-- Source records follows --

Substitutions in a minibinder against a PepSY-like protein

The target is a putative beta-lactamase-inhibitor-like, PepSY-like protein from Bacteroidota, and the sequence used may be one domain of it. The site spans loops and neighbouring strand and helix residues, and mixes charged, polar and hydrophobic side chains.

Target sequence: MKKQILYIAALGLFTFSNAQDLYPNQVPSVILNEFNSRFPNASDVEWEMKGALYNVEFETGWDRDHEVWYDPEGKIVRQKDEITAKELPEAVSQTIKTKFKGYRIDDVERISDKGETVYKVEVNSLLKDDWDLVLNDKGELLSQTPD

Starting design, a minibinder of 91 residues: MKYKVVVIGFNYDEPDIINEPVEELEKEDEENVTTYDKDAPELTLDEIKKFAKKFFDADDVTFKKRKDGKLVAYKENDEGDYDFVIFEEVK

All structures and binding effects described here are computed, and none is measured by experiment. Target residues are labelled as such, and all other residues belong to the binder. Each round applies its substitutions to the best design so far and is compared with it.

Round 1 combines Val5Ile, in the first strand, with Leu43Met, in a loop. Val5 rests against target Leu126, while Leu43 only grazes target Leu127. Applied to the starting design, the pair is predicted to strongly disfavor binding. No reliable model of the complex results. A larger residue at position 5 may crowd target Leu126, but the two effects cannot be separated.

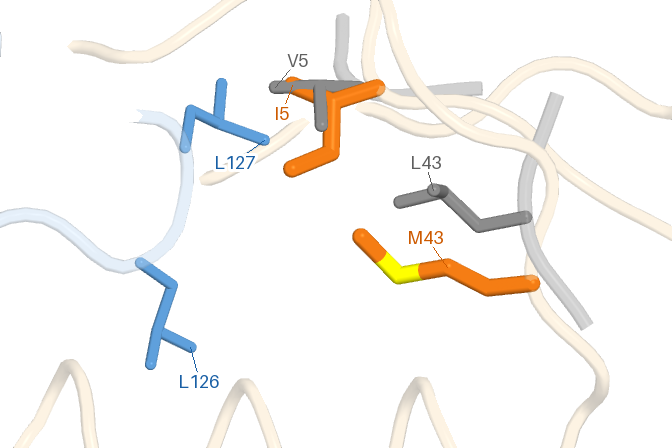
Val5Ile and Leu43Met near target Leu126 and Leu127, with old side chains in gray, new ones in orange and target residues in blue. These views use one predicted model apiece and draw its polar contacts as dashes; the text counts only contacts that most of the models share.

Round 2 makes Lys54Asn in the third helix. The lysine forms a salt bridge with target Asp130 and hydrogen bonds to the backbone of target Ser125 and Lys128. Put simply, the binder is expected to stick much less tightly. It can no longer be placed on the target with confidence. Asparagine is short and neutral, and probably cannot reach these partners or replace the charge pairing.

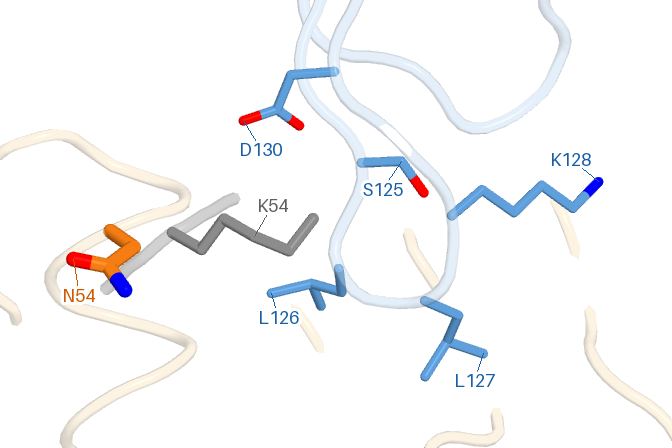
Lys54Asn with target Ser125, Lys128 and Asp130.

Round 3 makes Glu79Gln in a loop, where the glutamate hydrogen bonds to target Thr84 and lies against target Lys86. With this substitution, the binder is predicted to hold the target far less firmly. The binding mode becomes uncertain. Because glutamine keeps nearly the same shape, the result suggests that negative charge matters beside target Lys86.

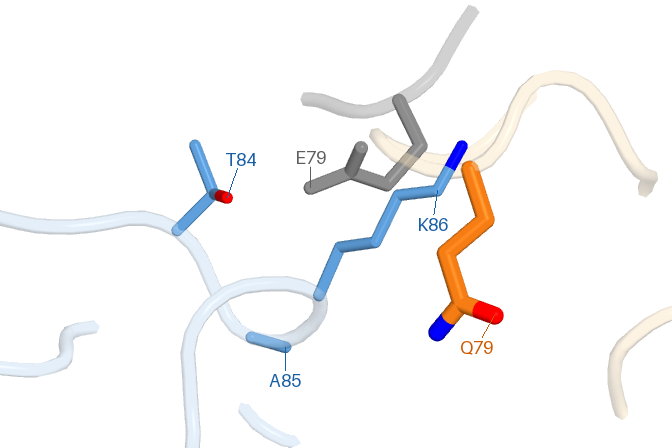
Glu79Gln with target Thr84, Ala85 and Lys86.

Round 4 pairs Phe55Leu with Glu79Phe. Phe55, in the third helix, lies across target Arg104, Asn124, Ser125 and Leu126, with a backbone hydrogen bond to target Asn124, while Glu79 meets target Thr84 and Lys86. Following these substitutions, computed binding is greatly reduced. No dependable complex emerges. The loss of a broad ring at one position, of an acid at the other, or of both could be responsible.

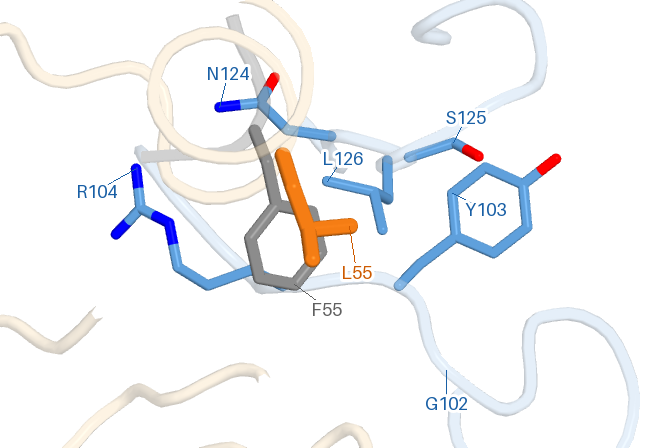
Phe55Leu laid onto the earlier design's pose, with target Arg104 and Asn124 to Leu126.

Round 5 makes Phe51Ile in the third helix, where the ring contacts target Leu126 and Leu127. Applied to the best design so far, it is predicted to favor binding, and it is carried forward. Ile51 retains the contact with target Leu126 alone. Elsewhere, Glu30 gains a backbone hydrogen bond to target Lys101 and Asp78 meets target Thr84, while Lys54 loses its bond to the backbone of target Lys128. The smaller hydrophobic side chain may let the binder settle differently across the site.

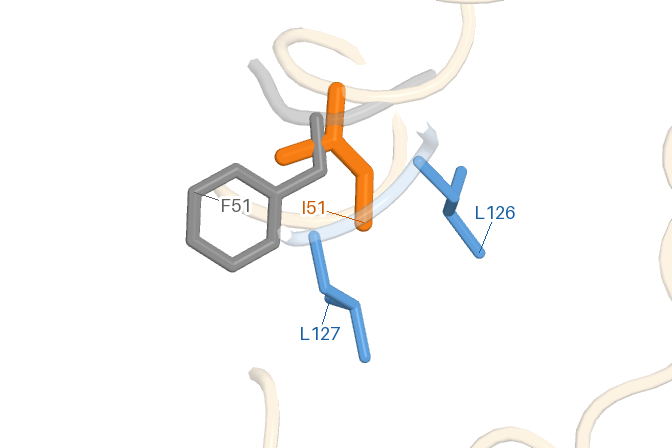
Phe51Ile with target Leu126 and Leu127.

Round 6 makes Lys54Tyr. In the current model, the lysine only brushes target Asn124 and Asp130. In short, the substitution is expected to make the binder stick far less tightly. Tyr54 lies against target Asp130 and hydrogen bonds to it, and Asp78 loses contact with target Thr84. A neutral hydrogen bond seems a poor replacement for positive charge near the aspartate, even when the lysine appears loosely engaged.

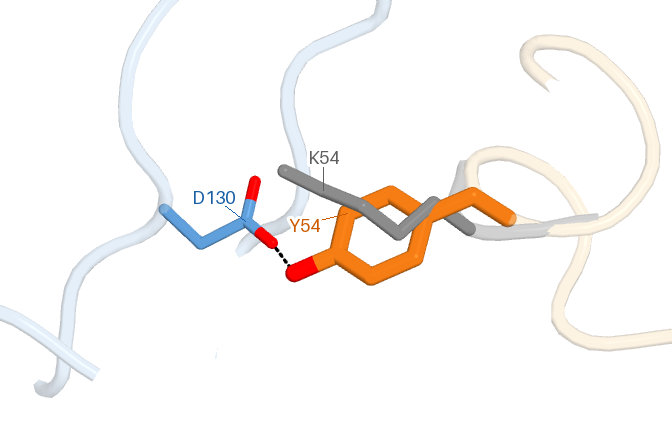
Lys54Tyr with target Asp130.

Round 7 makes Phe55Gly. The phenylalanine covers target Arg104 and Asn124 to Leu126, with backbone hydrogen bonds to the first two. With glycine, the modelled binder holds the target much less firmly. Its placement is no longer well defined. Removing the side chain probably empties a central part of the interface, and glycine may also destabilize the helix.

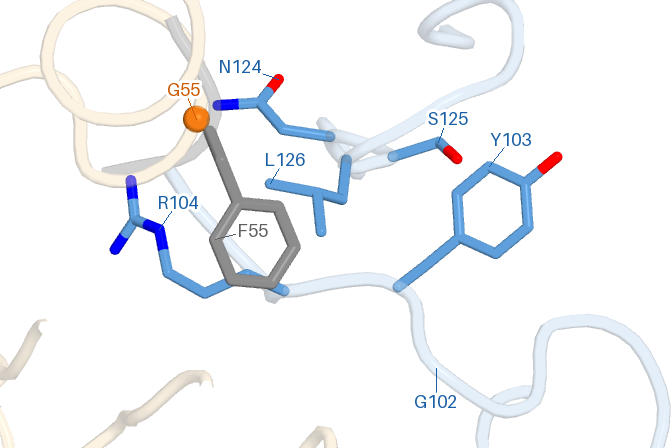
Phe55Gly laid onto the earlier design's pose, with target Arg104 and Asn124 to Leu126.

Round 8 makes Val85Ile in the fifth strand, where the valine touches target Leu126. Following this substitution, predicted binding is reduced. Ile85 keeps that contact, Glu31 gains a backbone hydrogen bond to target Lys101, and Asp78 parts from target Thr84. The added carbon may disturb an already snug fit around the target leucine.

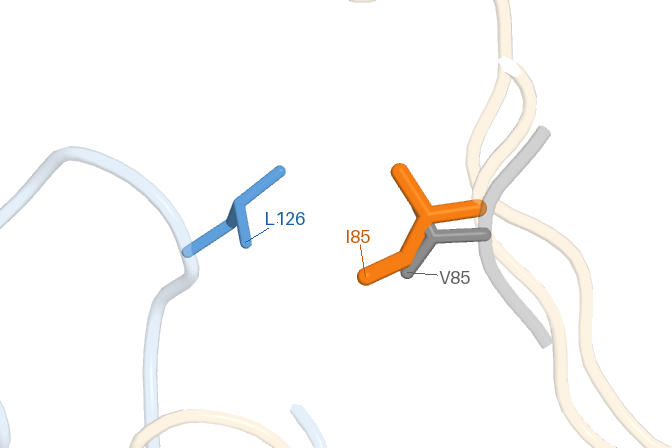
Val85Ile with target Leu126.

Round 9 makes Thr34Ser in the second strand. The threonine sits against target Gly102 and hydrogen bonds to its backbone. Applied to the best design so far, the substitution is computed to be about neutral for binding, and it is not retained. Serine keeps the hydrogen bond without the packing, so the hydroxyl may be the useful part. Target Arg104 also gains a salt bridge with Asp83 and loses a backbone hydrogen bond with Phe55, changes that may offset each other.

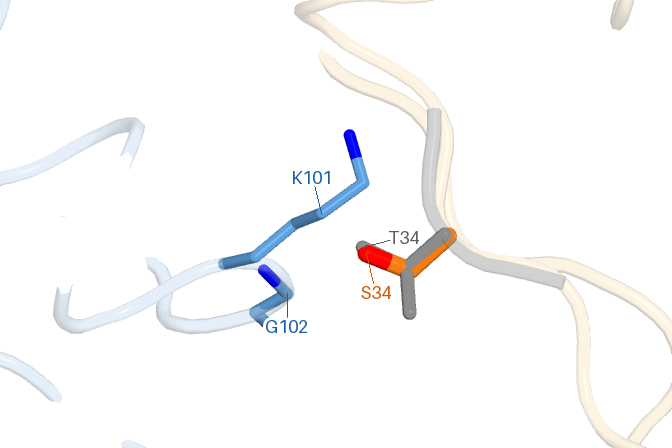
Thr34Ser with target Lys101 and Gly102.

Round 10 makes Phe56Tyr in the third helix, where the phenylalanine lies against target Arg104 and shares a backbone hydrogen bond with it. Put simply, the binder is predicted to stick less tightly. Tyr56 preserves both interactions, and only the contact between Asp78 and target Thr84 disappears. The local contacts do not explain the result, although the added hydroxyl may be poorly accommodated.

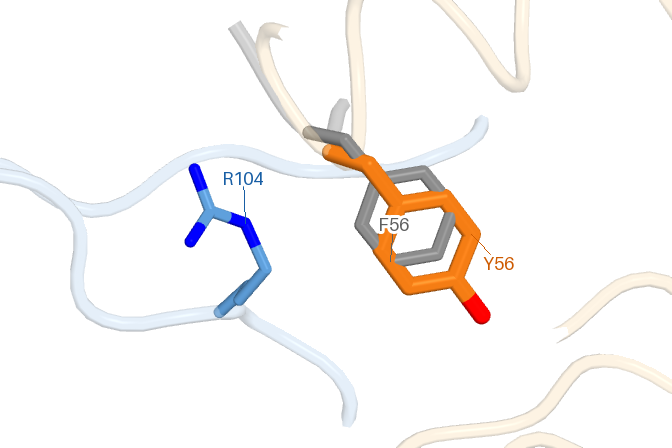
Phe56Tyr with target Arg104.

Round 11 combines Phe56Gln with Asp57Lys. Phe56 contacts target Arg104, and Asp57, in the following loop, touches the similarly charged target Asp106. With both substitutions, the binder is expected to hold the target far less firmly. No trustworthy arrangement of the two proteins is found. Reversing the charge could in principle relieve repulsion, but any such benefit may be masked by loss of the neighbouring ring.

-- Source records concluded --

▶ _Action item_: Print the records again exactly, without the pictures.

▶ _Solution to the exercise_:
Substitutions in a minibinder against a PepSY-like protein

The target is a putative beta-lactamase-inhibitor-like, PepSY-like protein from Bacteroidota, and the sequence used may be one domain of it. The site spans loops and neighbouring strand and helix residues, and mixes charged, polar and hydrophobic side chains.

Target sequence: MKKQILYIAALGLFTFSNAQDLYPNQVPSVILNEFNSRFPNASDVEWEMKGALYNVEFETGWDRDHEVWYDPEGKIVRQKDEITAKELPEAVSQTIKTKFKGYRIDDVERISDKGETVYKVEVNSLLKDDWDLVLNDKGELLSQTPD

Starting design, a minibinder of 91 residues: MKYKVVVIGFNYDEPDIINEPVEELEKEDEENVTTYDKDAPELTLDEIKKFAKKFFDADDVTFKKRKDGKLVAYKENDEGDYDFVIFEEVK

All structures and binding effects described here are computed, and none is measured by experiment. Target residues are labelled as such, and all other residues belong to the binder. Each round applies its substitutions to the best design so far and is compared with it.

Round 1 combines Val5Ile, in the first strand, with Leu43Met, in a loop. Val5 rests against target Leu126, while Leu43 only grazes target Leu127. Applied to the starting design, the pair is predicted to strongly disfavor binding. No reliable model of the complex results. A larger residue at position 5 may crowd target Leu126, but the two effects cannot be separated.

Val5Ile and Leu43Met near target Leu126 and Leu127, with old side chains in gray, new ones in orange and target residues in blue. These views use one predicted model apiece and draw its polar contacts as dashes; the text counts only contacts that most of the models share.

Round 2 makes Lys54Asn in the third helix. The lysine forms a salt bridge with target Asp130 and hydrogen bonds to the backbone of target Ser125 and Lys128. Put simply, the binder is expected to stick much less tightly. It can no longer be placed on the target with confidence. Asparagine is short and neutral, and probably cannot reach these partners or replace the charge pairing.

Lys54Asn with target Ser125, Lys128 and Asp130.

Round 3 makes Glu79Gln in a loop, where the glutamate hydrogen bonds to target Thr84 and lies against target Lys86. With this substitution, the binder is predicted to hold the target far less firmly. The binding mode becomes uncertain. Because glutamine keeps nearly the same shape, the result suggests that negative charge matters beside target Lys86.

Glu79Gln with target Thr84, Ala85 and Lys86.

Round 4 pairs Phe55Leu with Glu79Phe. Phe55, in the third helix, lies across target Arg104, Asn124, Ser125 and Leu126, with a backbone hydrogen bond to target Asn124, while Glu79 meets target Thr84 and Lys86. Following these substitutions, computed binding is greatly reduced. No dependable complex emerges. The loss of a broad ring at one position, of an acid at the other, or of both could be responsible.

Phe55Leu laid onto the earlier design's pose, with target Arg104 and Asn124 to Leu126.

Round 5 makes Phe51Ile in the third helix, where the ring contacts target Leu126 and Leu127. Applied to the best design so far, it is predicted to favor binding, and it is carried forward. Ile51 retains the contact with target Leu126 alone. Elsewhere, Glu30 gains a backbone hydrogen bond to target Lys101 and Asp78 meets target Thr84, while Lys54 loses its bond to the backbone of target Lys128. The smaller hydrophobic side chain may let the binder settle differently across the site.

Phe51Ile with target Leu126 and Leu127.

Round 6 makes Lys54Tyr. In the current model, the lysine only brushes target Asn124 and Asp130. In short, the substitution is expected to make the binder stick far less tightly. Tyr54 lies against target Asp130 and hydrogen bonds to it, and Asp78 loses contact with target Thr84. A neutral hydrogen bond seems a poor replacement for positive charge near the aspartate, even when the lysine appears loosely engaged.

Lys54Tyr with target Asp130.

Round 7 makes Phe55Gly. The phenylalanine covers target Arg104 and Asn124 to Leu126, with backbone hydrogen bonds to the first two. With glycine, the modelled binder holds the target much less firmly. Its placement is no longer well defined. Removing the side chain probably empties a central part of the interface, and glycine may also destabilize the helix.

Phe55Gly laid onto the earlier design's pose, with target Arg104 and Asn124 to Leu126.

Round 8 makes Val85Ile in the fifth strand, where the valine touches target Leu126. Following this substitution, predicted binding is reduced. Ile85 keeps that contact, Glu31 gains a backbone hydrogen bond to target Lys101, and Asp78 parts from target Thr84. The added carbon may disturb an already snug fit around the target leucine.

Val85Ile with target Leu126.

Round 9 makes Thr34Ser in the second strand. The threonine sits against target Gly102 and hydrogen bonds to its backbone. Applied to the best design so far, the substitution is computed to be about neutral for binding, and it is not retained. Serine keeps the hydrogen bond without the packing, so the hydroxyl may be the useful part. Target Arg104 also gains a salt bridge with Asp83 and loses a backbone hydrogen bond with Phe55, changes that may offset each other.

Thr34Ser with target Lys101 and Gly102.

Round 10 makes Phe56Tyr in the third helix, where the phenylalanine lies against target Arg104 and shares a backbone hydrogen bond with it. Put simply, the binder is predicted to stick less tightly. Tyr56 preserves both interactions, and only the contact between Asp78 and target Thr84 disappears. The local contacts do not explain the result, although the added hydroxyl may be poorly accommodated.

Phe56Tyr with target Arg104.

Round 11 combines Phe56Gln with Asp57Lys. Phe56 contacts target Arg104, and Asp57, in the following loop, touches the similarly charged target Asp106. With both substitutions, the binder is expected to hold the target far less firmly. No trustworthy arrangement of the two proteins is found. Reversing the charge could in principle relieve repulsion, but any such benefit may be masked by loss of the neighbouring ring.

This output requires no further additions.